Check each line of the entries below for the word "discussion", and copy out the ones that have it.

◆ PROVIDED MATERIAL
★ ★ ★ ★
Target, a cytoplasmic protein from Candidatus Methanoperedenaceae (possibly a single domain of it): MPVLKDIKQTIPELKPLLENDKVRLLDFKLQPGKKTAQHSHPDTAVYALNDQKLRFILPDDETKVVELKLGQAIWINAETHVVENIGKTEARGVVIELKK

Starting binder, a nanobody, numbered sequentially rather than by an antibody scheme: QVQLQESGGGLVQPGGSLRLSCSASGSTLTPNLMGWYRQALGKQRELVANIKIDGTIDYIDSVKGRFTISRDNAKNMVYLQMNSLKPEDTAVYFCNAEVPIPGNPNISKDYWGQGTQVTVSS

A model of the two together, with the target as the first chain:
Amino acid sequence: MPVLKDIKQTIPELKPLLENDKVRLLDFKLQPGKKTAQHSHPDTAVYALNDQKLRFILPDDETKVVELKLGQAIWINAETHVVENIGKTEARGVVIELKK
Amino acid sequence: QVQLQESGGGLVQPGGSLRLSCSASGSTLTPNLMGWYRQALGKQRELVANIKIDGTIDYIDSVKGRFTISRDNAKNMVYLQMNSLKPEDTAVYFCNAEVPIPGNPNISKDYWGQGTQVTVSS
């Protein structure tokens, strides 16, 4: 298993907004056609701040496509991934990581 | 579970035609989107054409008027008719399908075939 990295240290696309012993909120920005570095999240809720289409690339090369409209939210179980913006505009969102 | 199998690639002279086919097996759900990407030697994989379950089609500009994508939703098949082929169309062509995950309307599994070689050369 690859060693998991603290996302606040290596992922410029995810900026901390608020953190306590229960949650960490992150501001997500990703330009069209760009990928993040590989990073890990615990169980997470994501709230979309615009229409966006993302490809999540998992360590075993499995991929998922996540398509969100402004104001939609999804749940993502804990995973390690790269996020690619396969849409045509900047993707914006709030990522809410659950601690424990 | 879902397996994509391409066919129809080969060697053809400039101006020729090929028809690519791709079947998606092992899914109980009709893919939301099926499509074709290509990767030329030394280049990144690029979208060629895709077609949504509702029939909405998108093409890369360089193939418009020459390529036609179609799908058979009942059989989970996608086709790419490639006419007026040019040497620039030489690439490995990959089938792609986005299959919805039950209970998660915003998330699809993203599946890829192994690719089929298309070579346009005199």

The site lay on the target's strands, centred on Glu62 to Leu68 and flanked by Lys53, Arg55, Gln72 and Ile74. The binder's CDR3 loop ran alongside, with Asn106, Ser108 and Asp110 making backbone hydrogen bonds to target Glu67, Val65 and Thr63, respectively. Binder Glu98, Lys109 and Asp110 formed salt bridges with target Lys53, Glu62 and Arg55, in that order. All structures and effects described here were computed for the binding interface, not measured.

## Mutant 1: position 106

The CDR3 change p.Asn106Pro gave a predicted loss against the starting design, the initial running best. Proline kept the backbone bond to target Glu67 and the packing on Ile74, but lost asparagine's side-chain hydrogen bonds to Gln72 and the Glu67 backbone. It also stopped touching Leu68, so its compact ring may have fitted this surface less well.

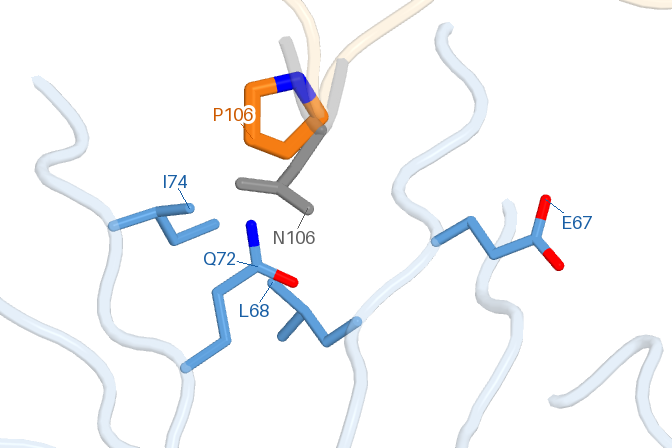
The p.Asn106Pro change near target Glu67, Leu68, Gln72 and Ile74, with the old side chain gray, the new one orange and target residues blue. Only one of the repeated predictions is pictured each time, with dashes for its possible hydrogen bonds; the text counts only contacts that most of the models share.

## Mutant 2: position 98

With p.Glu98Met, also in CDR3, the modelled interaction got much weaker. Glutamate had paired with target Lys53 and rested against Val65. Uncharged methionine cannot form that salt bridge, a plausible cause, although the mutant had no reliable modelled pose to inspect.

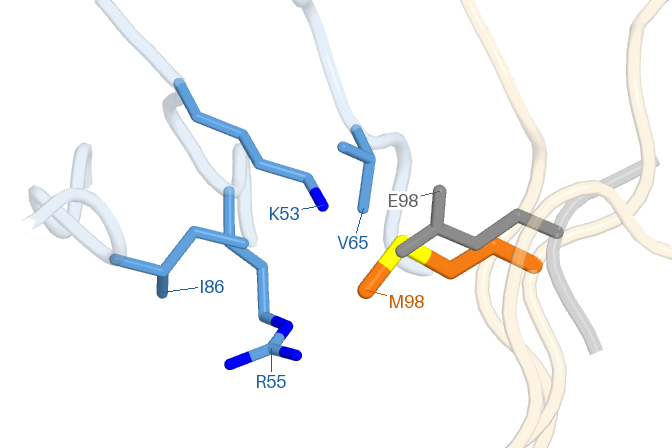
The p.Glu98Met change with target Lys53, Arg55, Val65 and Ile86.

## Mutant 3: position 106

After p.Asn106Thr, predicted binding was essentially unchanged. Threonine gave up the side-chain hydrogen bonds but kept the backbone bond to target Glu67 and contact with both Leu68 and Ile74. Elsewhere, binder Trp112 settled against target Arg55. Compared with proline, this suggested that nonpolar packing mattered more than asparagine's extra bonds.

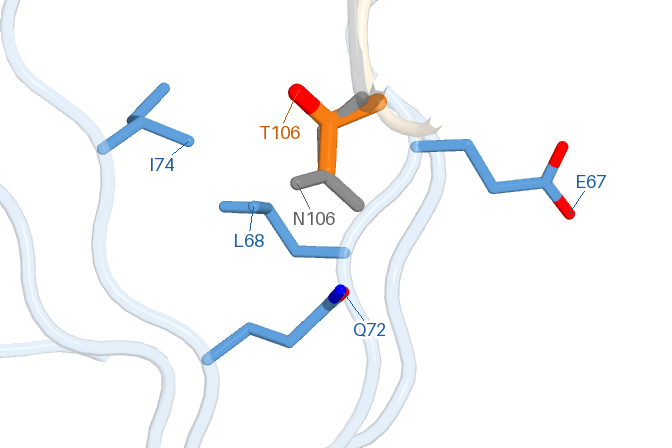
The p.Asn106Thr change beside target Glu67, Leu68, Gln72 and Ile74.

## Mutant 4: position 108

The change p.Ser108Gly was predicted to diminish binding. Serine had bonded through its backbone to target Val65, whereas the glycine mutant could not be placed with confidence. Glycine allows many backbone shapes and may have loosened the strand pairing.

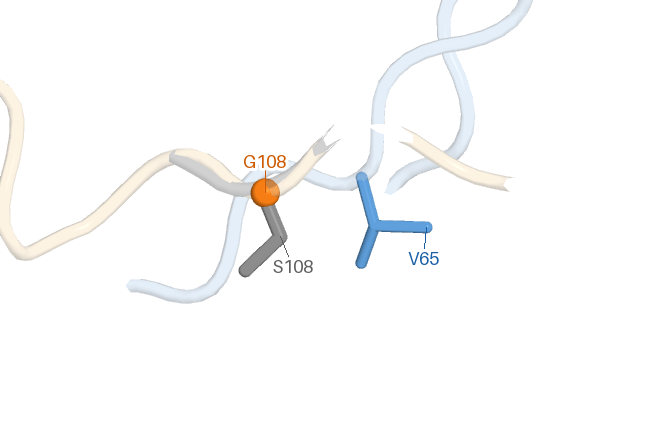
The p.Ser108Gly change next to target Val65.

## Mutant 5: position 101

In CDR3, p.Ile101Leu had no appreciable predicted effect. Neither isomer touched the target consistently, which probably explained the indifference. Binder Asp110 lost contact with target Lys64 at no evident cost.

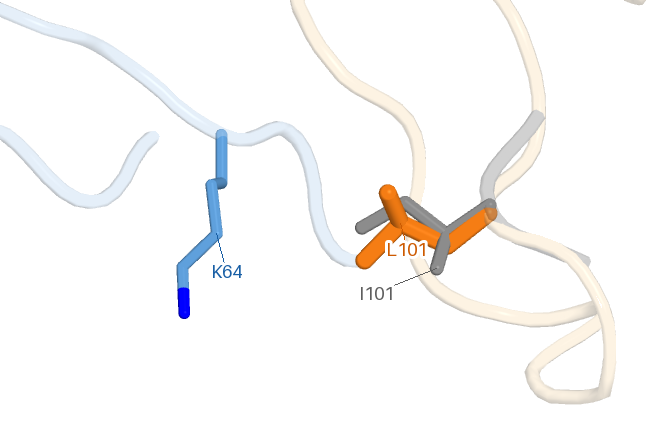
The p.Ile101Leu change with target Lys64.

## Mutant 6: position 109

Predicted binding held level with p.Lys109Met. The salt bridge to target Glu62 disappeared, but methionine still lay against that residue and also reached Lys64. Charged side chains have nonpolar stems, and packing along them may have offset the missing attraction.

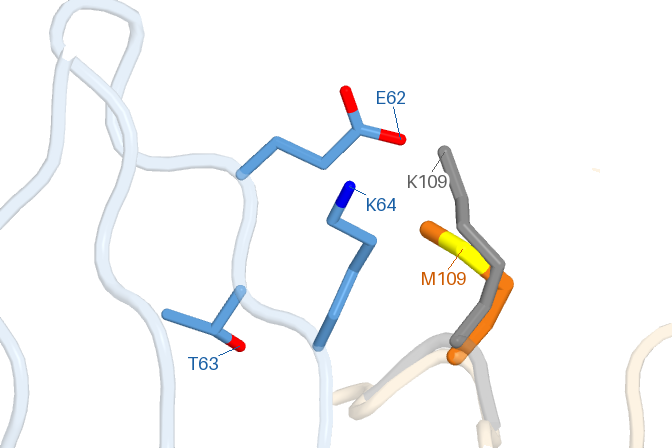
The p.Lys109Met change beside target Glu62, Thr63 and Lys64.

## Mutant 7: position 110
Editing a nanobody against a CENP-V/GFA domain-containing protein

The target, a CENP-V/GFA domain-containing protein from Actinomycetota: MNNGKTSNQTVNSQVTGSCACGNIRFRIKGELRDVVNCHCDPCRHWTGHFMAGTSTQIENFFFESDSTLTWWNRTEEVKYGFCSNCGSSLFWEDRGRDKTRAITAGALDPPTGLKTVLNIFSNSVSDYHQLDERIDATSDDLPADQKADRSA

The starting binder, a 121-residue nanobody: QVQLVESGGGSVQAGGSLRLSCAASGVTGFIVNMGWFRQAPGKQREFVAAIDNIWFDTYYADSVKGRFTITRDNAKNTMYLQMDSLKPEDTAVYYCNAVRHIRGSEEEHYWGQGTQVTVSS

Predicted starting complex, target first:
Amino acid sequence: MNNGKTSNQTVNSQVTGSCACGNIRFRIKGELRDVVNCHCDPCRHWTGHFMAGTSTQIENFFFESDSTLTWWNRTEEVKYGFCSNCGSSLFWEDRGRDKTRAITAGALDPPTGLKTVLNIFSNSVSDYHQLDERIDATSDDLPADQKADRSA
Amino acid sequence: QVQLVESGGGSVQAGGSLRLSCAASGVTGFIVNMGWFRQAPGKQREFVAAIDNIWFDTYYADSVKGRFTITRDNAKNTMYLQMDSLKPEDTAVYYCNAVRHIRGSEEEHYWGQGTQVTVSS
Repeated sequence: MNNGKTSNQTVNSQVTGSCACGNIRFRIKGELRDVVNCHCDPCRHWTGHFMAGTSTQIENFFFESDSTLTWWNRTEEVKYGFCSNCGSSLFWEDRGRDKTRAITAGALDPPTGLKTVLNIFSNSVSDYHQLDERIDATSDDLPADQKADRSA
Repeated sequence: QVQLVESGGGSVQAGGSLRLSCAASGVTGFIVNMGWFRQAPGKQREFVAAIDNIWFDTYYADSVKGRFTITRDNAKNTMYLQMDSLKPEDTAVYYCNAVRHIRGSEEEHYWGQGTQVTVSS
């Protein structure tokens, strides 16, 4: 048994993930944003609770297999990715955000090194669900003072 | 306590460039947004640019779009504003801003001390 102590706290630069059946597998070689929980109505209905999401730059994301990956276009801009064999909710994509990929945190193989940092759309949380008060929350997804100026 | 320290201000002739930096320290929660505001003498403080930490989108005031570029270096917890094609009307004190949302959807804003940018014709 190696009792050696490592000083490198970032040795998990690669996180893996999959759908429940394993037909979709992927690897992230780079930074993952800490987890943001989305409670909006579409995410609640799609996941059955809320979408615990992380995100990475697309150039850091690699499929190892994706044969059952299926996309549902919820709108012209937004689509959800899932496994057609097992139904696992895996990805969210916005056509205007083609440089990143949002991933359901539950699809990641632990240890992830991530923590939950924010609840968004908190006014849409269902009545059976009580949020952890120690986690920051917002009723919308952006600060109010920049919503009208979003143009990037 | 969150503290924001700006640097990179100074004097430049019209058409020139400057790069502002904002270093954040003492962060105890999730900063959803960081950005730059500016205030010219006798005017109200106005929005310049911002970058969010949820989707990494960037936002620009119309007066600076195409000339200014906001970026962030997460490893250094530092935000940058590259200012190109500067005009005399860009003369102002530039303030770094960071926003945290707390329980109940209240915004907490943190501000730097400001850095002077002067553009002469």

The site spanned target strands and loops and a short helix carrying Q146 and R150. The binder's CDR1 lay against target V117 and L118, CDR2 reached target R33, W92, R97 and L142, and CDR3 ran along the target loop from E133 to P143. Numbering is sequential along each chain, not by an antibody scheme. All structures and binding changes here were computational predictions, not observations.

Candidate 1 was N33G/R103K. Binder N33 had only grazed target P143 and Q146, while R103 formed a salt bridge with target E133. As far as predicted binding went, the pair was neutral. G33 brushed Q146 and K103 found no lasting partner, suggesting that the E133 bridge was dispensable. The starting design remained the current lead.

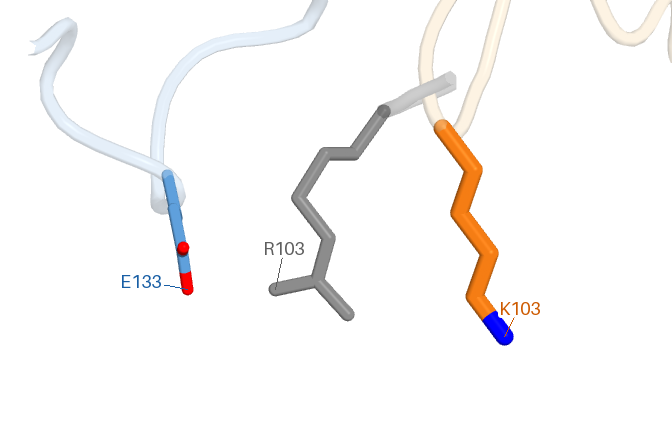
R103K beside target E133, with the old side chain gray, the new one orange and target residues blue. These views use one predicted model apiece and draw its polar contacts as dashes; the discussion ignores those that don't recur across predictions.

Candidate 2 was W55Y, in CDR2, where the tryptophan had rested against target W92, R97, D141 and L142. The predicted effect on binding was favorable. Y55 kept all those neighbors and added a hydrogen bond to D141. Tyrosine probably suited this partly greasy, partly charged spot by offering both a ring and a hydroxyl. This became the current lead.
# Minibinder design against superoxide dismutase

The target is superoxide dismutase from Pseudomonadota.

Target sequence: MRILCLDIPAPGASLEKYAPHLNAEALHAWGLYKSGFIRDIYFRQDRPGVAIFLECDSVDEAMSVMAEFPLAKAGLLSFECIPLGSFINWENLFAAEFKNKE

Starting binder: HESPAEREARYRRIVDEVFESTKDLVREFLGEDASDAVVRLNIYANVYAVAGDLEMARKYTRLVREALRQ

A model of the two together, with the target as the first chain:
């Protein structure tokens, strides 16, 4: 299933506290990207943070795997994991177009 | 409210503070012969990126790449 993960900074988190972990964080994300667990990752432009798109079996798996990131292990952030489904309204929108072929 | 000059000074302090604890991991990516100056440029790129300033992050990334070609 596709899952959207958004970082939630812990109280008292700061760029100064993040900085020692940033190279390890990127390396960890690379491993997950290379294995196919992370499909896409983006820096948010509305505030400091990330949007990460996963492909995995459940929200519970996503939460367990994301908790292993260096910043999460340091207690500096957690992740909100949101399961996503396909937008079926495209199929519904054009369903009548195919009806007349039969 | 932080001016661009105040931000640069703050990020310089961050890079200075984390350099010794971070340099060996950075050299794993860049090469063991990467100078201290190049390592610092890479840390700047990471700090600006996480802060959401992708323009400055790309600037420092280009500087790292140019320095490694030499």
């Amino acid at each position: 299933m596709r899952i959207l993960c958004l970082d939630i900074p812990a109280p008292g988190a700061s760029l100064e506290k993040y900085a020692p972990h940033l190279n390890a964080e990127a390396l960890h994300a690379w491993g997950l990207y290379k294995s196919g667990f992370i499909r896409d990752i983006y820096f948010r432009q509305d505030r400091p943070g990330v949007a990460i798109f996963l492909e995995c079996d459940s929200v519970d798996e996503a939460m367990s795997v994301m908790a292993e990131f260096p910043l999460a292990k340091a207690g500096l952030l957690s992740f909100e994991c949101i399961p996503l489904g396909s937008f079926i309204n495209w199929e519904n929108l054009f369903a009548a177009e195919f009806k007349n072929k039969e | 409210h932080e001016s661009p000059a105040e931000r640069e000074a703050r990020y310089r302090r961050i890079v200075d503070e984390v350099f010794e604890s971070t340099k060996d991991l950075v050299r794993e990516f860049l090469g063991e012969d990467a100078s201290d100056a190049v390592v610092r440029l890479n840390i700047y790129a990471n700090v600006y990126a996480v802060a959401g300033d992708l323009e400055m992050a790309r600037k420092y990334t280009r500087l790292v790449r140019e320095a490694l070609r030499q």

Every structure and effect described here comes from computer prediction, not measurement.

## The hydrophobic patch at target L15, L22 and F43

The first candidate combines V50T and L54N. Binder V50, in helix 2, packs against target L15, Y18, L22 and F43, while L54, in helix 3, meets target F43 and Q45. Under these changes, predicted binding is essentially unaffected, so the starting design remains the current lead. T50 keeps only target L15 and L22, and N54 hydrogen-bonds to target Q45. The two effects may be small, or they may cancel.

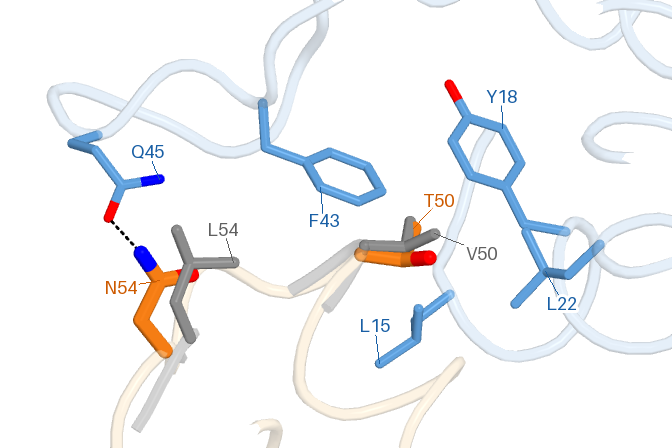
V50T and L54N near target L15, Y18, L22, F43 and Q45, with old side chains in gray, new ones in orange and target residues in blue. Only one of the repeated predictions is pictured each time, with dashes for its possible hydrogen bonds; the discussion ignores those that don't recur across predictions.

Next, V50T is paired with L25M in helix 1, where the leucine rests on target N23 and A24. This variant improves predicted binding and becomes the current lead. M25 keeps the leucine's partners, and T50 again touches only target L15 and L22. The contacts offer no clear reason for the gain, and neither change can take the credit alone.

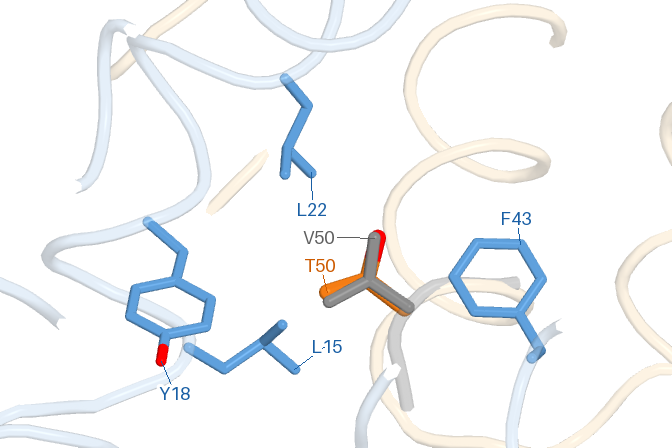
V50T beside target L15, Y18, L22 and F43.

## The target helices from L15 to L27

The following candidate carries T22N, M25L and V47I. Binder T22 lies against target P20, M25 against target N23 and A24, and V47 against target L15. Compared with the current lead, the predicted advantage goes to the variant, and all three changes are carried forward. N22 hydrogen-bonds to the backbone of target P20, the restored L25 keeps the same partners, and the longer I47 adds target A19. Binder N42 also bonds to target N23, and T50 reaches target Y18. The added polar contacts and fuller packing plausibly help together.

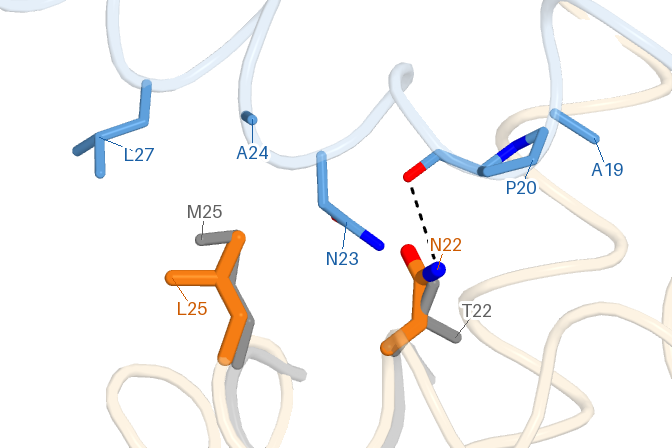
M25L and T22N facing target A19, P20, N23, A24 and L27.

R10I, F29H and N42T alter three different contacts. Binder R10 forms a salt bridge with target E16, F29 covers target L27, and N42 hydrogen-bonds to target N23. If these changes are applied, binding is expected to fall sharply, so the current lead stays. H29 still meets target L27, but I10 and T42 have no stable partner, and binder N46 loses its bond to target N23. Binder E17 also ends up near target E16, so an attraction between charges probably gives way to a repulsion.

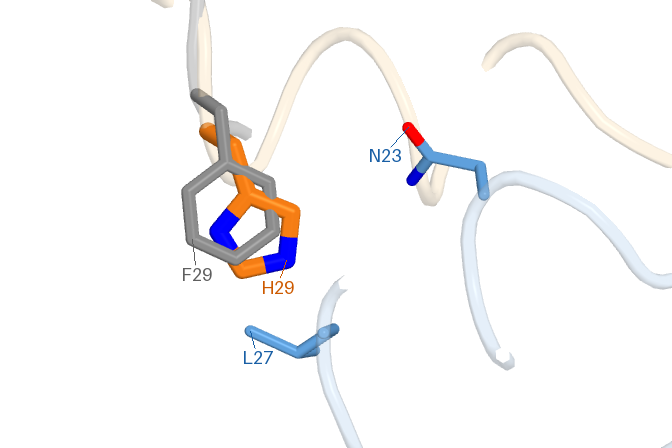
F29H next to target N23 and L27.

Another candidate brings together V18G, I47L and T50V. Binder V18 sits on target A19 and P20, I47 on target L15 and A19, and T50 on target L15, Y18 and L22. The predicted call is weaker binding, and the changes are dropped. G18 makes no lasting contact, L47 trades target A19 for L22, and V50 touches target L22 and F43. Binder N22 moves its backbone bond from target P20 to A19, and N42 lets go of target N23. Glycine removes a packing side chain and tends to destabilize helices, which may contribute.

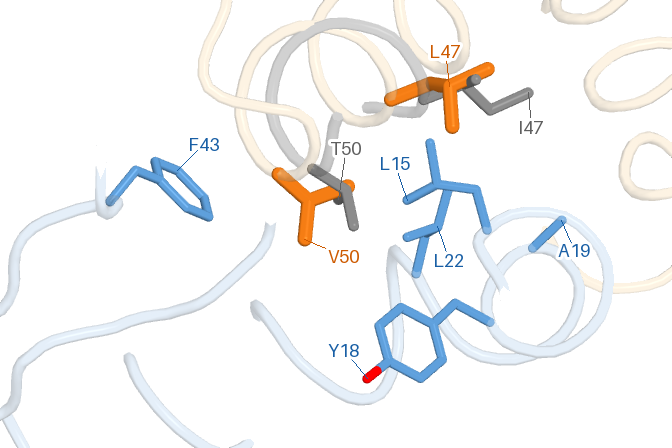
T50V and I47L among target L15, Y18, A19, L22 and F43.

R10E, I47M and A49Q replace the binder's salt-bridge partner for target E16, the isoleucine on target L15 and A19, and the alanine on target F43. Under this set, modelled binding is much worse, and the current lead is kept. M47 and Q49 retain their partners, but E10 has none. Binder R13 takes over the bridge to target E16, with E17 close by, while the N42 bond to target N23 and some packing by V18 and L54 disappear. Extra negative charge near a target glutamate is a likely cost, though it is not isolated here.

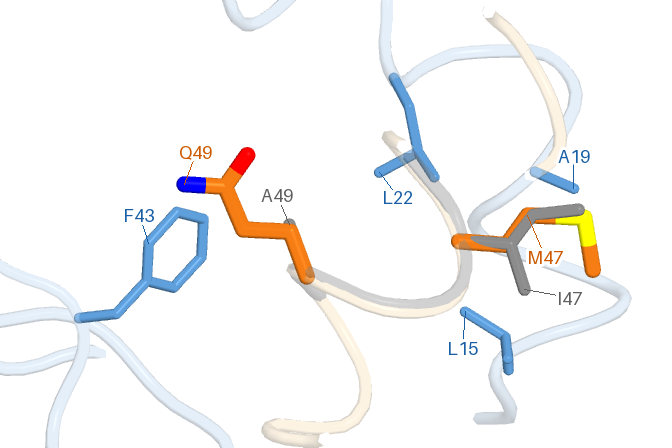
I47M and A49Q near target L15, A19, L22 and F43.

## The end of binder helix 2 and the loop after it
★ ★ ★ ★
◆ SOLVED PROBLEM
R103K beside target E133, with the old side chain gray, the new one orange and target residues blue. These views use one predicted model apiece and draw its polar contacts as dashes; the discussion ignores those that don't recur across predictions.
V50T and L54N near target L15, Y18, L22, F43 and Q45, with old side chains in gray, new ones in orange and target residues in blue. Only one of the repeated predictions is pictured each time, with dashes for its possible hydrogen bonds; the discussion ignores those that don't recur across predictions.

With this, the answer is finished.